ISLAMABAD (INP): The reforms initiated by the government have helped improve economic conditions during the fiscal year 2013 says Asian Development Bank (ADB) report released on Thursday.
The continuation of economic reforms and efforts to improve the security environment would improve business confidence and help revive private investment says Asian Development Outlook 2014 Update.
The report says that reflecting some improvement in electricity supply that facilitated increased industrial production, GDP growth reached an estimated 4.1% in FY2014 (ended 30 June 2014) unexpectedly accelerating from 3.7% in FY2013.

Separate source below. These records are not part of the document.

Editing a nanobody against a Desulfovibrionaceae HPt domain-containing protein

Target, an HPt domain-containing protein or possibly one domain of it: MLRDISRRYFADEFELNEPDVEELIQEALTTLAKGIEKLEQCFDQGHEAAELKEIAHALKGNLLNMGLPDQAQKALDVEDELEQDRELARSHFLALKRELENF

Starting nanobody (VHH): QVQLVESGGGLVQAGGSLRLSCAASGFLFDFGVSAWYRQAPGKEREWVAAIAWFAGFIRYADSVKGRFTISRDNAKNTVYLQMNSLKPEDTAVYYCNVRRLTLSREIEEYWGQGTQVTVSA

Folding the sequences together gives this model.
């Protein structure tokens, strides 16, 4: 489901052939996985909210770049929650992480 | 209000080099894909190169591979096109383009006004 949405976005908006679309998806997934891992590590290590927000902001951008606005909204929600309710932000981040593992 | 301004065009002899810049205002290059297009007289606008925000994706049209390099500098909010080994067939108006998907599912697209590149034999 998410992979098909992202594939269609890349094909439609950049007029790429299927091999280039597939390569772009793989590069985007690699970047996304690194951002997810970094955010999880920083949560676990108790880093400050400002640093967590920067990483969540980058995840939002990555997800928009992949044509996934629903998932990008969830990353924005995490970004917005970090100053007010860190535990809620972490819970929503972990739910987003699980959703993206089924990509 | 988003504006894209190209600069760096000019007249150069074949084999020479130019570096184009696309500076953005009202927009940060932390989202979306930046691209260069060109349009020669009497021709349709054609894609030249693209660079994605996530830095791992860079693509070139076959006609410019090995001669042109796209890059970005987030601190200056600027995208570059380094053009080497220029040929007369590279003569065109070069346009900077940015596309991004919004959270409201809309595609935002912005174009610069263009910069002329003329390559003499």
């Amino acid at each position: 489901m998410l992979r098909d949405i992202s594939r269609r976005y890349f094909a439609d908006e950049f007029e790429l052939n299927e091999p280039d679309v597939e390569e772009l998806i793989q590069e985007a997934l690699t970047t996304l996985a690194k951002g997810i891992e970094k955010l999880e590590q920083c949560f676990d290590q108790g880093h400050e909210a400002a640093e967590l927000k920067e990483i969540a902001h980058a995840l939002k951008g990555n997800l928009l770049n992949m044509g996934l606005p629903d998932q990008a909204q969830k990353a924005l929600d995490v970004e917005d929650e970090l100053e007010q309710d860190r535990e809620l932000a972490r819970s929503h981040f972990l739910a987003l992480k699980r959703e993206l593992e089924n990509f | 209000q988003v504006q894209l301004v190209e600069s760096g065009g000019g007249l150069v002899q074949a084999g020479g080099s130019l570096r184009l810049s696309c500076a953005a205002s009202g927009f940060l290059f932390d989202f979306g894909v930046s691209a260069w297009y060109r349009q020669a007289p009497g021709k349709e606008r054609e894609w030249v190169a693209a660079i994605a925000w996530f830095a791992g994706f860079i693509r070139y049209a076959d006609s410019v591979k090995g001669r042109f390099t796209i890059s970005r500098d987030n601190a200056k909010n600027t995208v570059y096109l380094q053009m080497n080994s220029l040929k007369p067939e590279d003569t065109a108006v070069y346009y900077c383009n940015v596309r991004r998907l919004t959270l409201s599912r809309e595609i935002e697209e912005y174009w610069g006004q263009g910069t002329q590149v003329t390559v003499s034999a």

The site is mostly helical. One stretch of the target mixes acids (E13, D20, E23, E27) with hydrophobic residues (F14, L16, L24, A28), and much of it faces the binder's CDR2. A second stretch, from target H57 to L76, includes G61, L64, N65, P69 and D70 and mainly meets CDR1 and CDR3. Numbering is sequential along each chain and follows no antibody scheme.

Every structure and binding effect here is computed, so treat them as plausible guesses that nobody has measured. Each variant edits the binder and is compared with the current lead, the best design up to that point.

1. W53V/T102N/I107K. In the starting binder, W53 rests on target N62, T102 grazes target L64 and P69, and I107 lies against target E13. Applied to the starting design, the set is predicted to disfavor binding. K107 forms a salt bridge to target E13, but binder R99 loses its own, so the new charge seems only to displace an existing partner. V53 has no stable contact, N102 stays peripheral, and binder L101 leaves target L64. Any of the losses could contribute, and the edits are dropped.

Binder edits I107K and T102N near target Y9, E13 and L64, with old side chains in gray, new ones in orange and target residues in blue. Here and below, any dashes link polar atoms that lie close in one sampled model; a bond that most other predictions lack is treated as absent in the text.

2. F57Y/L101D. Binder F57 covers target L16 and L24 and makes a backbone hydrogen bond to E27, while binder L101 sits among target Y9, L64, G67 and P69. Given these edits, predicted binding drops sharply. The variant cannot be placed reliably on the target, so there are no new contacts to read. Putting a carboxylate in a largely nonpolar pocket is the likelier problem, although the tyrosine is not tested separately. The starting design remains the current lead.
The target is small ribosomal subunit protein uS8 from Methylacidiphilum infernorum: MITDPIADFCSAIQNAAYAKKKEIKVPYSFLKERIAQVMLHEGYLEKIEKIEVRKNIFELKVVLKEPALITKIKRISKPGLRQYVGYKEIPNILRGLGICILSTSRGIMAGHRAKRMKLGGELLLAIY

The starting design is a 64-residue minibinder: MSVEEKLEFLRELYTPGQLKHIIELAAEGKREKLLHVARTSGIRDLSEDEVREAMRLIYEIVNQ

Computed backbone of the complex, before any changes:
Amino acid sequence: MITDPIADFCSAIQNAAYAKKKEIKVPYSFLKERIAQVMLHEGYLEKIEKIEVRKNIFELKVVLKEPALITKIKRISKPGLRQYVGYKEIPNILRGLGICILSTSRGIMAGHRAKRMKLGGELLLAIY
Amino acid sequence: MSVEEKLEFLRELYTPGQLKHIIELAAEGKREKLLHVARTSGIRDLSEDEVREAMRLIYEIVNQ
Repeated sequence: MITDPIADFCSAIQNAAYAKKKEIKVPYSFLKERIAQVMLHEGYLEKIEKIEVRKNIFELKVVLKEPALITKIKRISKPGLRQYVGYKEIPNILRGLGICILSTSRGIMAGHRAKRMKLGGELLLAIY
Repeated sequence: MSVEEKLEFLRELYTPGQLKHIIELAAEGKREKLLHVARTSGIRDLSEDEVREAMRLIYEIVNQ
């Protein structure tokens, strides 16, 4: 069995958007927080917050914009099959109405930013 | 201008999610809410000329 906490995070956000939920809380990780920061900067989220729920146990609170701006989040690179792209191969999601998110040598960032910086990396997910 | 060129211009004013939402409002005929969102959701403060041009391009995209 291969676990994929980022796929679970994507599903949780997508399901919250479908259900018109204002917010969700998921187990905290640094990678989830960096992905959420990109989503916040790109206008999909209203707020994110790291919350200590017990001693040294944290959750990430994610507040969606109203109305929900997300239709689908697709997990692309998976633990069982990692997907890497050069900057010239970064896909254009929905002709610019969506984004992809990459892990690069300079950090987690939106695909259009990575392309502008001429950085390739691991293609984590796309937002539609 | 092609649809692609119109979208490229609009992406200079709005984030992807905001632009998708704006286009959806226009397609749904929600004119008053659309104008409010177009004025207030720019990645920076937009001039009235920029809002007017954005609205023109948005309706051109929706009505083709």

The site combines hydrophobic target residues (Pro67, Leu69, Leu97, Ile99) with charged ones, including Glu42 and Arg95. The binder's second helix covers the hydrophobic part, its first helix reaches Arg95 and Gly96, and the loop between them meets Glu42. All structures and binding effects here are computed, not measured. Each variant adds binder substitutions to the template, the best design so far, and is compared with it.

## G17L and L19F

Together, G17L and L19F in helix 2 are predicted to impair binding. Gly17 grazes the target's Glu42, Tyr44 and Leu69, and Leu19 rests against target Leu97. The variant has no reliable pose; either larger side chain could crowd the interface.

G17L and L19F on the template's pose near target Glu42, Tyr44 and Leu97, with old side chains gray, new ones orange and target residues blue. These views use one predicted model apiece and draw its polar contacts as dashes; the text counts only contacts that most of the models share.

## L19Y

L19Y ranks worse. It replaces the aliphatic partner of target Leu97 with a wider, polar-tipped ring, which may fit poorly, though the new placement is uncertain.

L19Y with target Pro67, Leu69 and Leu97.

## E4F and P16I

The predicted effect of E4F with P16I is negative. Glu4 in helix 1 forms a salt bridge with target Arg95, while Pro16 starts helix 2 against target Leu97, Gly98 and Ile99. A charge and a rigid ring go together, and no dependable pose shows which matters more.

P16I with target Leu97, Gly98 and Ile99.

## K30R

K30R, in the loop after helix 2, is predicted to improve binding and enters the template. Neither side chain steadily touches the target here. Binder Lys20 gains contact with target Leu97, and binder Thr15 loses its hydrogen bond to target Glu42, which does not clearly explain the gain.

Renewed support from development partners and a 2 billion eurobond issue the first in 7 years helped stabilize the currency and rebuild foreign exchange reserves from very low levels it said.

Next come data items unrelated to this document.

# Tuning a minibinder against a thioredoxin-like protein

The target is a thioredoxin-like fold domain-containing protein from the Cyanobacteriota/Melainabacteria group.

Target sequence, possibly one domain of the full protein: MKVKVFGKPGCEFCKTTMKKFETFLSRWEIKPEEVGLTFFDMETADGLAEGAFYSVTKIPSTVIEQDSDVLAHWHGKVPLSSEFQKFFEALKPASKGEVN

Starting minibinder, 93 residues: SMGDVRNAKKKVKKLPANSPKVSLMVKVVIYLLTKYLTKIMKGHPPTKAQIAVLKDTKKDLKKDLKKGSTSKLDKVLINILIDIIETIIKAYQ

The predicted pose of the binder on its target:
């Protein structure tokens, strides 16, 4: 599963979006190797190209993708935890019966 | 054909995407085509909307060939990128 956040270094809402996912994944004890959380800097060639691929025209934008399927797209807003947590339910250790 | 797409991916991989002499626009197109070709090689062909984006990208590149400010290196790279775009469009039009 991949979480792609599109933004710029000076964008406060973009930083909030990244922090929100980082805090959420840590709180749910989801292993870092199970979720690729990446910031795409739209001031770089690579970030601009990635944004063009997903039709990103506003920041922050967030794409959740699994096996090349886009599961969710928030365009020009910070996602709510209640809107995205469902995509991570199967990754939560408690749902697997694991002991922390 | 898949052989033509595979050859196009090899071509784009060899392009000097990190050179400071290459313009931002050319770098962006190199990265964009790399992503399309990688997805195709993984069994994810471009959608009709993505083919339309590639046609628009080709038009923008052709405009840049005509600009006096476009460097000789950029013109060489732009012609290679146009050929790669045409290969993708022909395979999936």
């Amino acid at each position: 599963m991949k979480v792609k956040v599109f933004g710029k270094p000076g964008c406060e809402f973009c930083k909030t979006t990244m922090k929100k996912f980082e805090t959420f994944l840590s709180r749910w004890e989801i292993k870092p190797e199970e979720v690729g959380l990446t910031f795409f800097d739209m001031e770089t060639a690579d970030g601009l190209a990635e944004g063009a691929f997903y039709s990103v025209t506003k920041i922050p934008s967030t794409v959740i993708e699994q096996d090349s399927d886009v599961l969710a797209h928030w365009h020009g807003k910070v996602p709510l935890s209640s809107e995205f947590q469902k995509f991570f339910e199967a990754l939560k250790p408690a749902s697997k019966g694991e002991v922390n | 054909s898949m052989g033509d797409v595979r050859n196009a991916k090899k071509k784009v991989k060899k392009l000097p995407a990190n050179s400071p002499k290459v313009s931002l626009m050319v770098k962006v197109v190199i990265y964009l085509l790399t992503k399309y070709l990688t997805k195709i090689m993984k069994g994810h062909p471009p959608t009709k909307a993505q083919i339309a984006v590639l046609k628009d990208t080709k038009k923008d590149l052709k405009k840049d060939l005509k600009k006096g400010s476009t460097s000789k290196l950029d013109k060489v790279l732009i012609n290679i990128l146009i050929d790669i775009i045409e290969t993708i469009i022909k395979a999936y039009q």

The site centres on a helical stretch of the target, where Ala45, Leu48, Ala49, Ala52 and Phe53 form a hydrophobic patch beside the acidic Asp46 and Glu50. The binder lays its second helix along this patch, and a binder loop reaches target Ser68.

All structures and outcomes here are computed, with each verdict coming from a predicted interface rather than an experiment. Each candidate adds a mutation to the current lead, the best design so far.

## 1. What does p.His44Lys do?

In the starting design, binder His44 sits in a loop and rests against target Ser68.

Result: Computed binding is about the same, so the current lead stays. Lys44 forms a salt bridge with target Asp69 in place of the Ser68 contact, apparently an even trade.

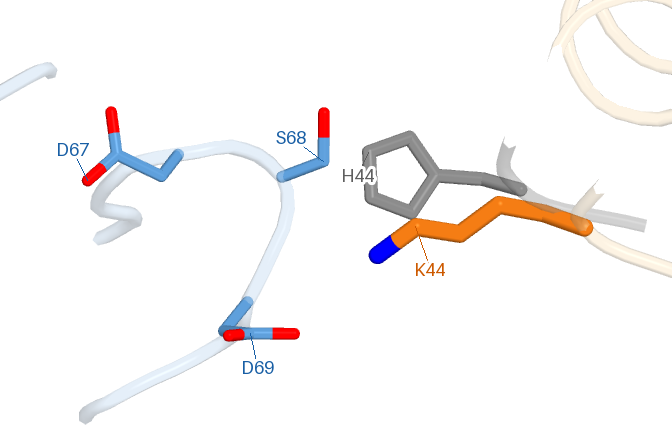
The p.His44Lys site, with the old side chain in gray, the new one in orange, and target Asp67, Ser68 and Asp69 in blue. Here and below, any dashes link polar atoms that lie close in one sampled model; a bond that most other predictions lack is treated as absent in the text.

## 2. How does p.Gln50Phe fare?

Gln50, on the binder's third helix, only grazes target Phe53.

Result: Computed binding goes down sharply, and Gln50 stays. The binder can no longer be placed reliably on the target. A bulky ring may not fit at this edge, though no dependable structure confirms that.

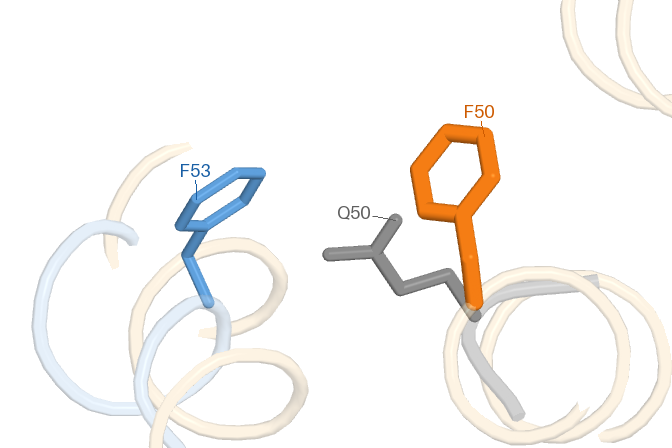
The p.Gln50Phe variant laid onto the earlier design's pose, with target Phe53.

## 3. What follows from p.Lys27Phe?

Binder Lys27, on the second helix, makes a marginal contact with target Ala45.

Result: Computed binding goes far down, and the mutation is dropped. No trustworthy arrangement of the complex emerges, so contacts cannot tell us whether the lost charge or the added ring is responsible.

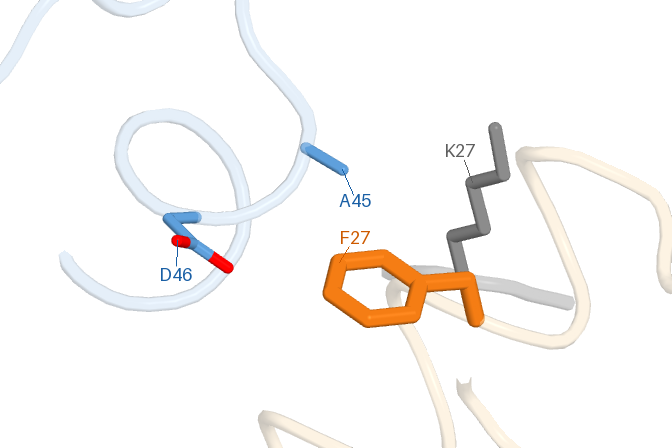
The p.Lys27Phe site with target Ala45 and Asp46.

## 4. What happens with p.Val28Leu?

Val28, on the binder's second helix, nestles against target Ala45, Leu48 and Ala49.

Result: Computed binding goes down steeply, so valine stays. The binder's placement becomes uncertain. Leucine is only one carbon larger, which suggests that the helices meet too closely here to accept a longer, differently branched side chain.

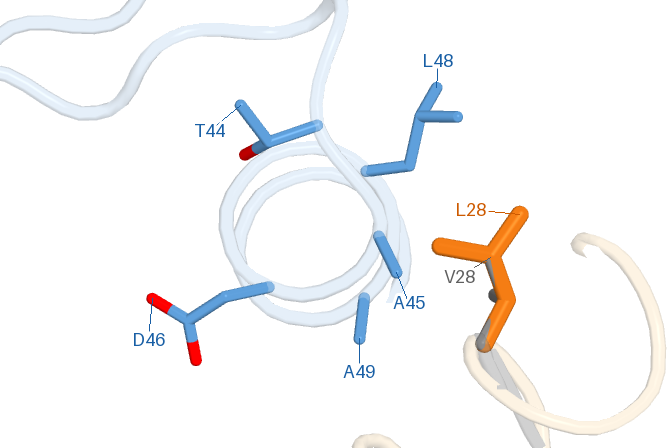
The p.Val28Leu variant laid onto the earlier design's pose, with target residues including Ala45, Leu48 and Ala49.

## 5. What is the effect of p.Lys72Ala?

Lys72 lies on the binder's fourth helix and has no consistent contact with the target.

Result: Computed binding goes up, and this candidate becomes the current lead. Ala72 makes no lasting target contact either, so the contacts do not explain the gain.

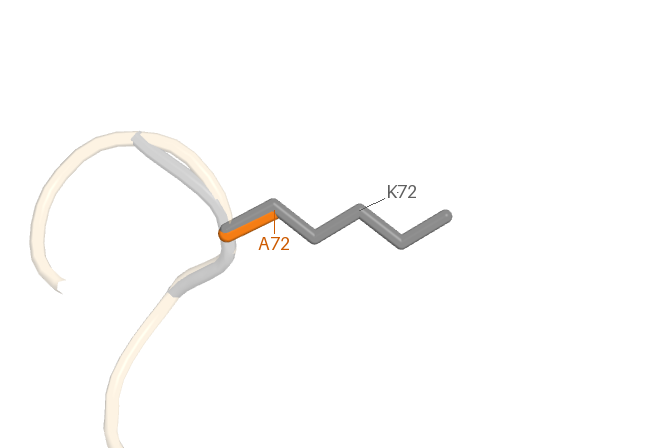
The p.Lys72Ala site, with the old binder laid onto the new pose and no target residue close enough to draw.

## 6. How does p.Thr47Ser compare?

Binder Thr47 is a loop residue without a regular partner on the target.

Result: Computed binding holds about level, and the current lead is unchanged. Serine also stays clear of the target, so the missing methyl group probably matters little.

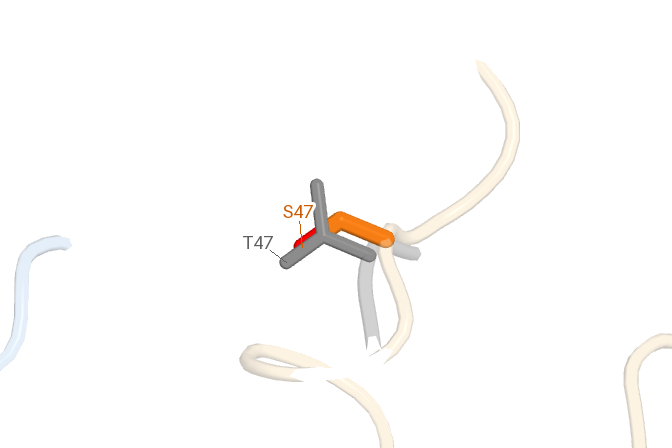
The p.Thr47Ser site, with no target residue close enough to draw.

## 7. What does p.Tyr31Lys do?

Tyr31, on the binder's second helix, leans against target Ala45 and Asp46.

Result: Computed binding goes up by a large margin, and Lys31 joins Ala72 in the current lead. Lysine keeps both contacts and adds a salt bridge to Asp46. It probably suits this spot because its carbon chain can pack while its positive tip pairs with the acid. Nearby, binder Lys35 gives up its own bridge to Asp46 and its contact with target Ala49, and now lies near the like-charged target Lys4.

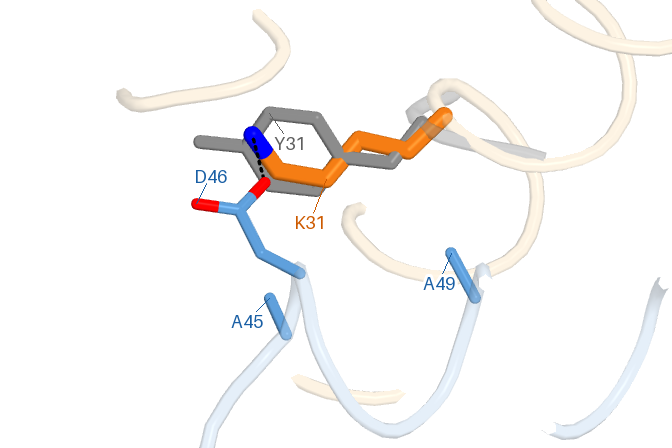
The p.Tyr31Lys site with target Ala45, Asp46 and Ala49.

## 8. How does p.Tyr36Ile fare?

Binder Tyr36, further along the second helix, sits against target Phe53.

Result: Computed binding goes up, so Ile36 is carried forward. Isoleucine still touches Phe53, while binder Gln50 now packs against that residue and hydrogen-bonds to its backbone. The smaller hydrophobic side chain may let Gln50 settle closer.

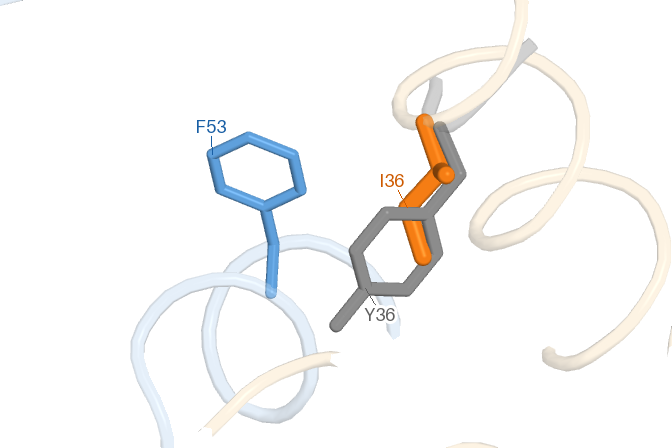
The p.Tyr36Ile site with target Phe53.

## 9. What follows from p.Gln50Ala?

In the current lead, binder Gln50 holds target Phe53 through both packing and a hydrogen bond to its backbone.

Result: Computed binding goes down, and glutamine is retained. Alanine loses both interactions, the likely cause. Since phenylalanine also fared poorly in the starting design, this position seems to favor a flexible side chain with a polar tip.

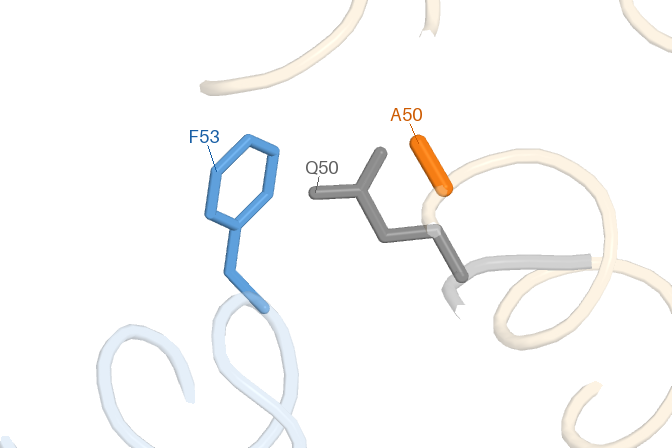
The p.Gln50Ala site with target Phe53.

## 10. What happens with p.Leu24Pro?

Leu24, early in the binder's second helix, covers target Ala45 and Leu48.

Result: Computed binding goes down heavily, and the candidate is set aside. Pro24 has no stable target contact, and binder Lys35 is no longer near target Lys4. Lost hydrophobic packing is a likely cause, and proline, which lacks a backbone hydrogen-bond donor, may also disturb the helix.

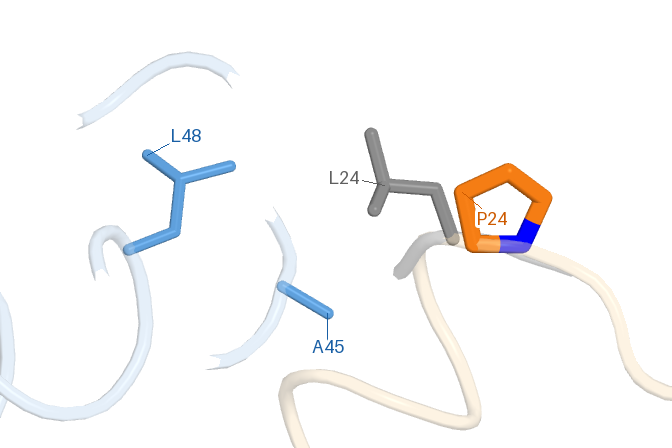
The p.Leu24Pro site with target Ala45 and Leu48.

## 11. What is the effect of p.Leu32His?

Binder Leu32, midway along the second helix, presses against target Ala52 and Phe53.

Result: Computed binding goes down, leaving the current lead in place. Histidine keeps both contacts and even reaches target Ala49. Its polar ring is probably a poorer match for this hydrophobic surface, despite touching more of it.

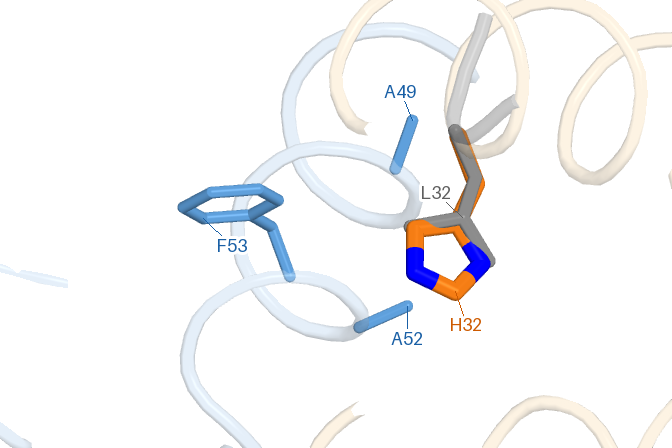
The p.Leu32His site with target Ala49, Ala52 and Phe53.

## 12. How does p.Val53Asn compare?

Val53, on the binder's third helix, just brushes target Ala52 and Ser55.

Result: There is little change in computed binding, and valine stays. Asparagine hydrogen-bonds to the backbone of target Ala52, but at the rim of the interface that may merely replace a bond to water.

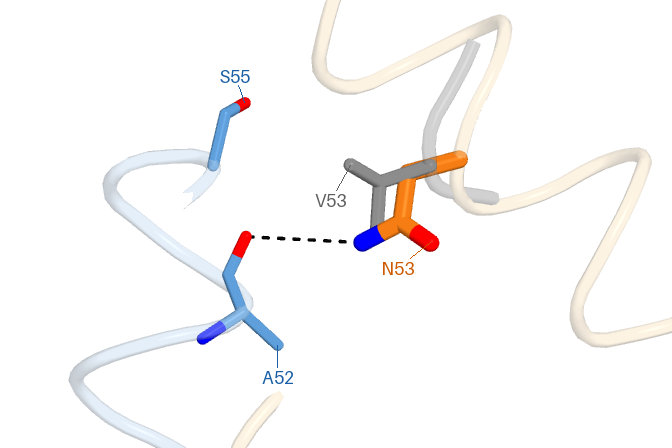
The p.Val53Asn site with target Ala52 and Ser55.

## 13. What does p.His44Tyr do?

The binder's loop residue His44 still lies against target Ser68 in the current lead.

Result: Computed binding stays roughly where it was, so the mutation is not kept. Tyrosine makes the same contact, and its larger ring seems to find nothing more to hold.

This Update revises the growth projection for FY2015 to 4.2% however says even concerted reform will need several years to eliminate electricity and gas shortfalls and to effect the change needed to lift structural constraints on growth. The consolidated fiscal deficit excluding grants was contained at 5.5% of GDP in FY2014 down from an average of 8.0% in the previous 3 years it said adding this improvement came mainly from a large one off increase in nontax revenues and a provincial cash surplus equal to 0.3% of GDP.
According to the report the budget for FY2015 targets further reduction in the fiscal deficit to 4.9% of GDP through expenditure economies reduced energy subsidies and a provincial cash surplus equal to 0.9% of GDP. Headline inflation increased to an average of 8.6% in FY2014 from 7.4% in the previous year lower than the ADO 2014 forecast. Consumer price inflation was volatile through the year because of food price spikes in the first half of 2014.
In response the central bank kept monetary policy tight in FY2014 increasing the policy rate by a cumulative 100 basis points to 10%. Inflationary expectations have nevertheless stabilized according to a May 2014 joint survey of business and consumer sentiment with respondents apparently reacting to exchange rate stability stemming from improved financial inflows in the second half of FY2014 and reduced government borrowing from the domestic banking sector to support the budget.